-- Provided information follows --

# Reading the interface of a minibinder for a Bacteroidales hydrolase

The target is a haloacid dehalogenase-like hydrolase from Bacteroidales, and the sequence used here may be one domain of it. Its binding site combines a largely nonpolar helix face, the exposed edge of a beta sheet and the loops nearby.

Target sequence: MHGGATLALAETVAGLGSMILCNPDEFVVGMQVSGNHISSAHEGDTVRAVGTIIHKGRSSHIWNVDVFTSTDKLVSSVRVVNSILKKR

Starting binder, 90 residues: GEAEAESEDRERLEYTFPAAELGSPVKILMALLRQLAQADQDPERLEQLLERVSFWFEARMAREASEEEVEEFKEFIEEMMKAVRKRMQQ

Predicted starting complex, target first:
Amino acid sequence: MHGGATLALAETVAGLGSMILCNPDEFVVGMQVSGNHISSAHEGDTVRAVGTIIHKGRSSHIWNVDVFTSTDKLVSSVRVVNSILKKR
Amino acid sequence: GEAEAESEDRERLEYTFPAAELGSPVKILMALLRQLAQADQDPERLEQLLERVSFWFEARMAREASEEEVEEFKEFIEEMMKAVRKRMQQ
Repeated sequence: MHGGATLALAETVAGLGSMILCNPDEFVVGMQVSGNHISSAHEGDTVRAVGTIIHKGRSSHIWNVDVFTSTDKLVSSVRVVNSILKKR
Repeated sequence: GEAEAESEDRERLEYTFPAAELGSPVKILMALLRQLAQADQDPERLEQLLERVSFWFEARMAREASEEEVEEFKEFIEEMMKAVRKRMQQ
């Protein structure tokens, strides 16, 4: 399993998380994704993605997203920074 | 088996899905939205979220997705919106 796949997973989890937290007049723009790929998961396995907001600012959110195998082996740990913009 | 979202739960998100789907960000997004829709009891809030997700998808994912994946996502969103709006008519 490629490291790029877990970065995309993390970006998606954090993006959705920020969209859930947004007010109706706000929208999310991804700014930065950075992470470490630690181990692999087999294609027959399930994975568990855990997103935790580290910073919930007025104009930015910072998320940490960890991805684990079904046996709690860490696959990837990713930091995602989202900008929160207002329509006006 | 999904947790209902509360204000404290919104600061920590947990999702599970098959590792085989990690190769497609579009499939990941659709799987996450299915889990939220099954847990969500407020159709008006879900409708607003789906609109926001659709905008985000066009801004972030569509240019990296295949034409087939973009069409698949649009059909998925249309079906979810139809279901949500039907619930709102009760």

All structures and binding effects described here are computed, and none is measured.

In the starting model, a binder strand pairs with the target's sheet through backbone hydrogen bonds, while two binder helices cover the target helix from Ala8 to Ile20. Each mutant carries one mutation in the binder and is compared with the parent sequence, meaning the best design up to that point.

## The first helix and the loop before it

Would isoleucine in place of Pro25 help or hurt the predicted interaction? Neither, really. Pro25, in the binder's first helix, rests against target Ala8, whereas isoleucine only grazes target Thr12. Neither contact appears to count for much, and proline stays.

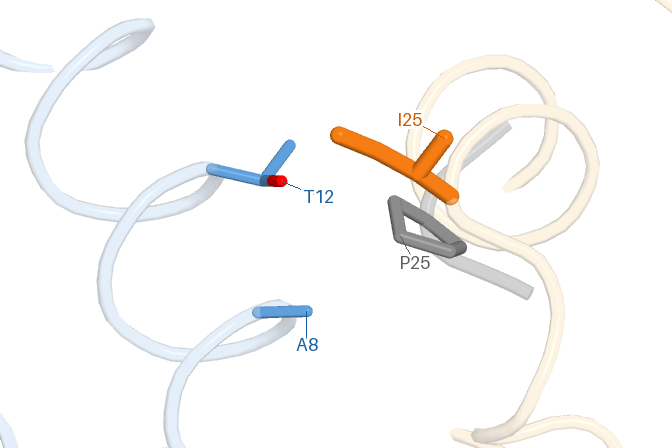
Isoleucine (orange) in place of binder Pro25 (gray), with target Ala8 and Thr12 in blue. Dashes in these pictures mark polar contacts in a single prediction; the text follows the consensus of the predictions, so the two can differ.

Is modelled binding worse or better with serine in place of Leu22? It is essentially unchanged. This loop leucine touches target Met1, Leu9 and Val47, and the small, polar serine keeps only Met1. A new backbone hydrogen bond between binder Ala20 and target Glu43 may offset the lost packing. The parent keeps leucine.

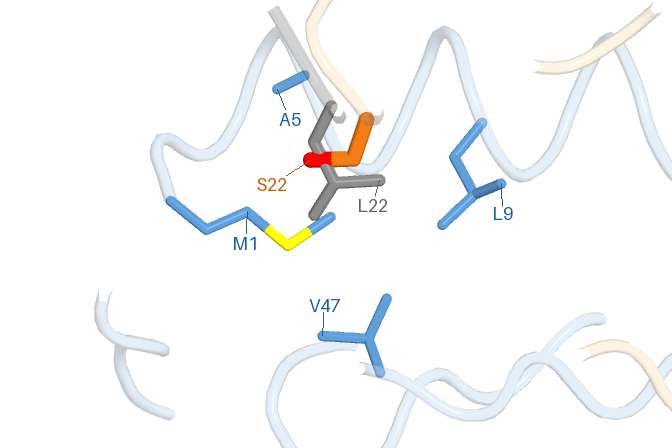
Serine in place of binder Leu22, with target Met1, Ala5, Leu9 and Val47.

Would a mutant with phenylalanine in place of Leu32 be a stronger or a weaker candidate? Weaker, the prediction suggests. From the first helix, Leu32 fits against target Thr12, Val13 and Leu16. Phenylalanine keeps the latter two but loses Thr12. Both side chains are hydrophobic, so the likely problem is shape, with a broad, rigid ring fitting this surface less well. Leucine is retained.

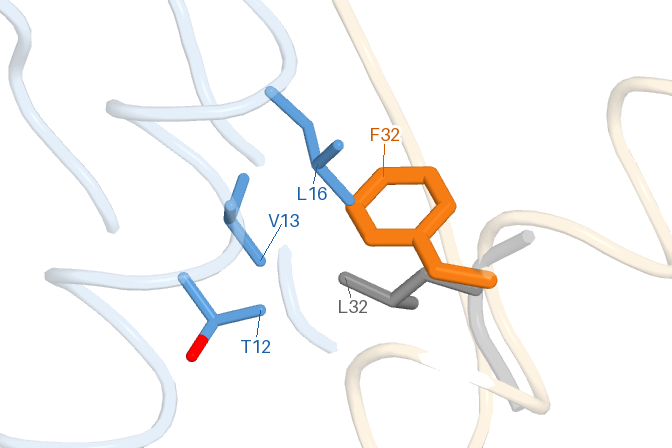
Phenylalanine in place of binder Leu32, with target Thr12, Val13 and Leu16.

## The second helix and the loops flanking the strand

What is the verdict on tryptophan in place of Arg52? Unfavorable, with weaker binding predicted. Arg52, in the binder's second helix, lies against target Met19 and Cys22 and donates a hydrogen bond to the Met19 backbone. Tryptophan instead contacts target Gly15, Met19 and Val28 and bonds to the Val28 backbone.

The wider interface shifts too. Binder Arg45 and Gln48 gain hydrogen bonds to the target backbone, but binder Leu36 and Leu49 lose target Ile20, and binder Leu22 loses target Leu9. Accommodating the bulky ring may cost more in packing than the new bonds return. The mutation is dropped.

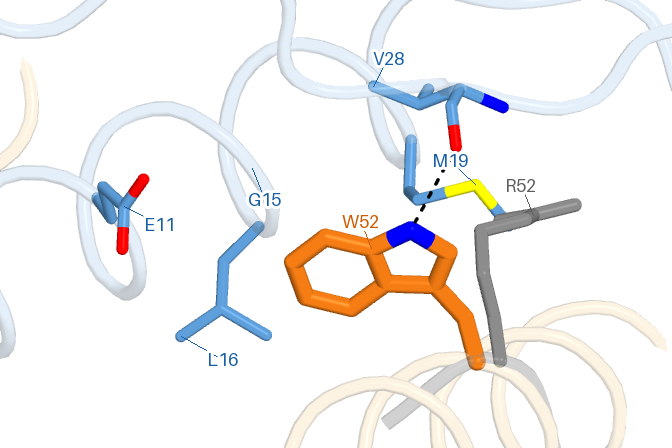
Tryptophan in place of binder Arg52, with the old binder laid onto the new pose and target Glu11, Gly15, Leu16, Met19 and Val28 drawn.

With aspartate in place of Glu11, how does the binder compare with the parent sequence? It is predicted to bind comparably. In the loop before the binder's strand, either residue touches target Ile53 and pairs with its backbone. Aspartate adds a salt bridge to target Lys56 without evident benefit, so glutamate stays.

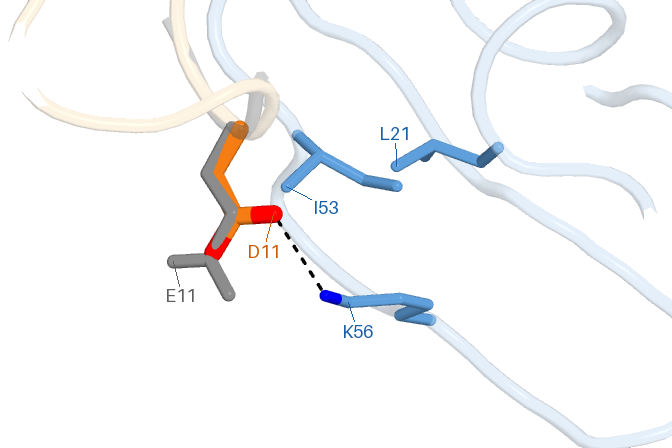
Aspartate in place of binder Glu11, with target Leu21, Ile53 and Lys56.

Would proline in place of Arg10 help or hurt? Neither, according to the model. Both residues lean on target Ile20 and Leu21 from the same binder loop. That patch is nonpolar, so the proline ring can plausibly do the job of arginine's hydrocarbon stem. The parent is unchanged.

-- Provided information concluded --

▶ _To do_
Each line in the entries above that includes the string "Aspartate" should be extracted.

▶ _Written answer_
With aspartate in place of Glu11, how does the binder compare with the parent sequence? It is predicted to bind comparably. In the loop before the binder's strand, either residue touches target Ile53 and pairs with its backbone. Aspartate adds a salt bridge to target Lys56 without evident benefit, so glutamate stays.
Aspartate in place of binder Glu11, with target Leu21, Ile53 and Lys56.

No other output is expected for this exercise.